## WHAT IS BEING ASKED:
Beneath this instruction is a listing. Transcribe from it only the stretch from the line with "## The binder's CDR loops" through the line with "The first variant, L96E", both end lines included, exactly as written.
DATA FOR PROCESSING section start
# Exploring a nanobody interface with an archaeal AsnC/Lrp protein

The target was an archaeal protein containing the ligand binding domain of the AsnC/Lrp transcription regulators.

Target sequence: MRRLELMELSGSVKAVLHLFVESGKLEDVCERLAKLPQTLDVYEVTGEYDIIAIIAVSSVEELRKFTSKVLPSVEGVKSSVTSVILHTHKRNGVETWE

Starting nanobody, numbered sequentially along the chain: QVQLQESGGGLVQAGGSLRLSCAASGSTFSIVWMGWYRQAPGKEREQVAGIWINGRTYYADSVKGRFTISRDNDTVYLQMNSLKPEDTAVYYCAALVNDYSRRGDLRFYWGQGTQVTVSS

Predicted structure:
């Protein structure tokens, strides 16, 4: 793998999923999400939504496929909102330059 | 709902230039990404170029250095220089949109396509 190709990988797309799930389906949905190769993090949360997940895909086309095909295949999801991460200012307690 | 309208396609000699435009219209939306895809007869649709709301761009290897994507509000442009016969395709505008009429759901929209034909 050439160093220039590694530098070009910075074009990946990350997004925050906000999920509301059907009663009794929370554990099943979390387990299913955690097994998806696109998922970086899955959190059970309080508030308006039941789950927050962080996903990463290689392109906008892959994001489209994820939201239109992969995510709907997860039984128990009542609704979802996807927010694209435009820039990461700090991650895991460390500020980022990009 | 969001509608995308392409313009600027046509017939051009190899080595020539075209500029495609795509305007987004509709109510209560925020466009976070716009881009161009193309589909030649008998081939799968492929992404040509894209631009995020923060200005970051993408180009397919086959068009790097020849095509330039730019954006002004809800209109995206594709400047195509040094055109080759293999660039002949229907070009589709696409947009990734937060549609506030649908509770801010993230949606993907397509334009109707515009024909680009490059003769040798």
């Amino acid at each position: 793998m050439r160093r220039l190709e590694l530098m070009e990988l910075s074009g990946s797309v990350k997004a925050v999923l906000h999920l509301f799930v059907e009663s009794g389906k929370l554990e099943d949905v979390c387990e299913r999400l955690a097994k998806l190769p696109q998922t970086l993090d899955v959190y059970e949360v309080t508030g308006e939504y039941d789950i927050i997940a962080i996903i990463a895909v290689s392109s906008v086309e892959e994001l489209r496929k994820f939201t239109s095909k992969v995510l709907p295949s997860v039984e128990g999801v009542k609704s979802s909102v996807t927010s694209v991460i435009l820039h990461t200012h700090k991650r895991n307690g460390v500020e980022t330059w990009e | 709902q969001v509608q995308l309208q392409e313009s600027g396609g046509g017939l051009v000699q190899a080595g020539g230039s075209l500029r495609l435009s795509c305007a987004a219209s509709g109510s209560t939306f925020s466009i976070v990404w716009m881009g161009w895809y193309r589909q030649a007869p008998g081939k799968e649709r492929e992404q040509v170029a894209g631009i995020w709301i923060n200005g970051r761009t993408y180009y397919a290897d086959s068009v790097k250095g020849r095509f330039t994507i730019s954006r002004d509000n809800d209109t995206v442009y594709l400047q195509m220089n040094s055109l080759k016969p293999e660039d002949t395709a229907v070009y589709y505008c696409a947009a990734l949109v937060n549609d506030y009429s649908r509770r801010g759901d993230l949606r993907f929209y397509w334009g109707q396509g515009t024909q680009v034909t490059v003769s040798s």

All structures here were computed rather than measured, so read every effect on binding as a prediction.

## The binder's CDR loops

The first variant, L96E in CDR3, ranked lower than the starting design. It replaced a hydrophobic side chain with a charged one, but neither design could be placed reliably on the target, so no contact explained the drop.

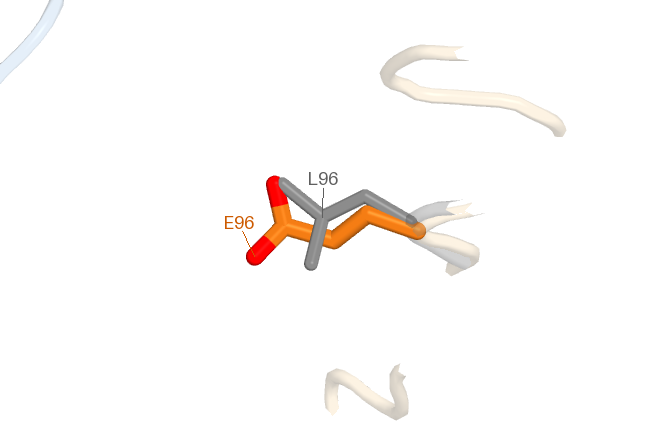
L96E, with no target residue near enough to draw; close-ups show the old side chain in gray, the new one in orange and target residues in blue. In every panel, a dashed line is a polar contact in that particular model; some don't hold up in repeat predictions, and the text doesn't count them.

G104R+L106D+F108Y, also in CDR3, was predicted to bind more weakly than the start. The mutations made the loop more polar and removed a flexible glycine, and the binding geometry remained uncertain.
DATA FOR PROCESSING section end
## ANSWER AREA:
## The binder's CDR loops

The first variant, L96E in CDR3, ranked lower than the starting design. It replaced a hydrophobic side chain with a charged one, but neither design could be placed reliably on the target, so no contact explained the drop.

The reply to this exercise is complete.